# Problem description
Answer with the number of lines in the records that contain "hydrogenase" and with nothing else.

==== Source data ====

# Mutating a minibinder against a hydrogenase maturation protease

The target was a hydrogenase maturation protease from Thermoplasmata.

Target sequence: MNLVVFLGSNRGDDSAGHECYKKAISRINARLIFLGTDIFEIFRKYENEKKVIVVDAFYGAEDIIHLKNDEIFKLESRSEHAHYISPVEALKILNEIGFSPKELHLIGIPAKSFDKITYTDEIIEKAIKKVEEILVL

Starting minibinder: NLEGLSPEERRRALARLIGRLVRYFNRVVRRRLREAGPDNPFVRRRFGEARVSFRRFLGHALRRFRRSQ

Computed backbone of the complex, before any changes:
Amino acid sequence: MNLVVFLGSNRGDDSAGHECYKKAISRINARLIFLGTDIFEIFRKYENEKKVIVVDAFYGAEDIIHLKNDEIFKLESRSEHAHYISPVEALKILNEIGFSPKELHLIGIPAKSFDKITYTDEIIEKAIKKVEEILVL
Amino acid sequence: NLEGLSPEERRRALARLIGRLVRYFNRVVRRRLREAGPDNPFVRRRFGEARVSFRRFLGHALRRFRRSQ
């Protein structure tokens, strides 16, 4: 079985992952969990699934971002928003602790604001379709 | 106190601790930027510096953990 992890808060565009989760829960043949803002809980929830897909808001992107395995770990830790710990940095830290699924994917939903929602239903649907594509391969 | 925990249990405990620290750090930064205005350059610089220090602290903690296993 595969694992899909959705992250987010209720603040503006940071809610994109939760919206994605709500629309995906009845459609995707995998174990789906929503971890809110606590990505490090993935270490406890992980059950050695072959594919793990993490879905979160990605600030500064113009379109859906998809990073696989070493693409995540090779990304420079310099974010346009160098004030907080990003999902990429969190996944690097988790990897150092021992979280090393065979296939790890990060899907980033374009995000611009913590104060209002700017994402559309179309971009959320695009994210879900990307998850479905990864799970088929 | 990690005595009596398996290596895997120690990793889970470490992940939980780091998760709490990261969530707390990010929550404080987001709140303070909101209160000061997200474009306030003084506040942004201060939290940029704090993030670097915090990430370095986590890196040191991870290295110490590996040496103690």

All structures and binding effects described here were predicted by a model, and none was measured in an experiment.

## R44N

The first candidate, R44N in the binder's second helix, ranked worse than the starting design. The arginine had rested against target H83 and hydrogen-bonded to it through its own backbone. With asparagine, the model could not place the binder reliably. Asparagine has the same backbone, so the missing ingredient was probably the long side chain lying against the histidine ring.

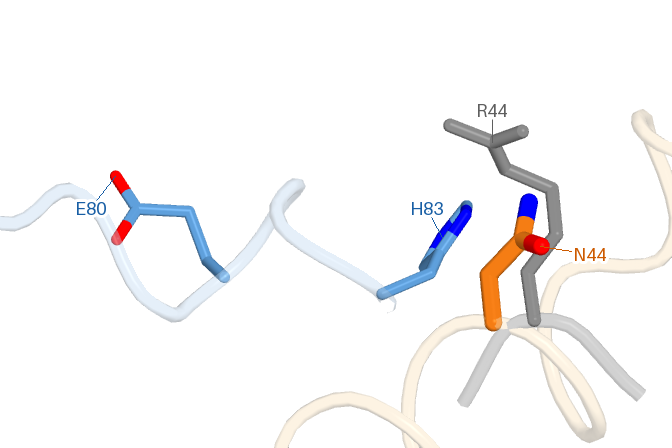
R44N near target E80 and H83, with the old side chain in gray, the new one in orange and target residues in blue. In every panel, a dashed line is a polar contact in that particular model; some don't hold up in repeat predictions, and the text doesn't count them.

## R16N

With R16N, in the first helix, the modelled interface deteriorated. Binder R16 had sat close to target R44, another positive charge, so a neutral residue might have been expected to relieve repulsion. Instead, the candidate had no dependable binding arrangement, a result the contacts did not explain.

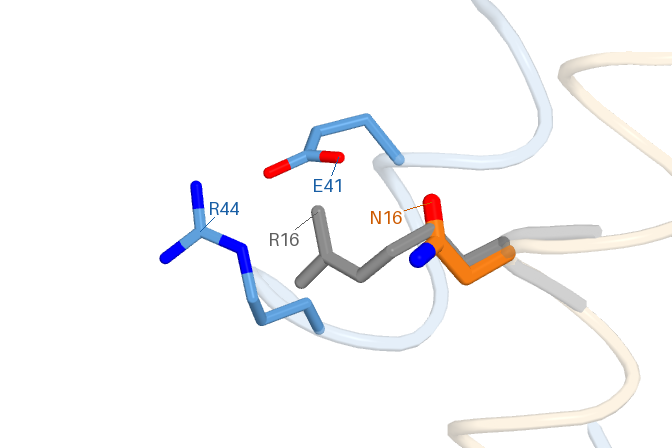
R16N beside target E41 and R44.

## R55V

====

# Task output
2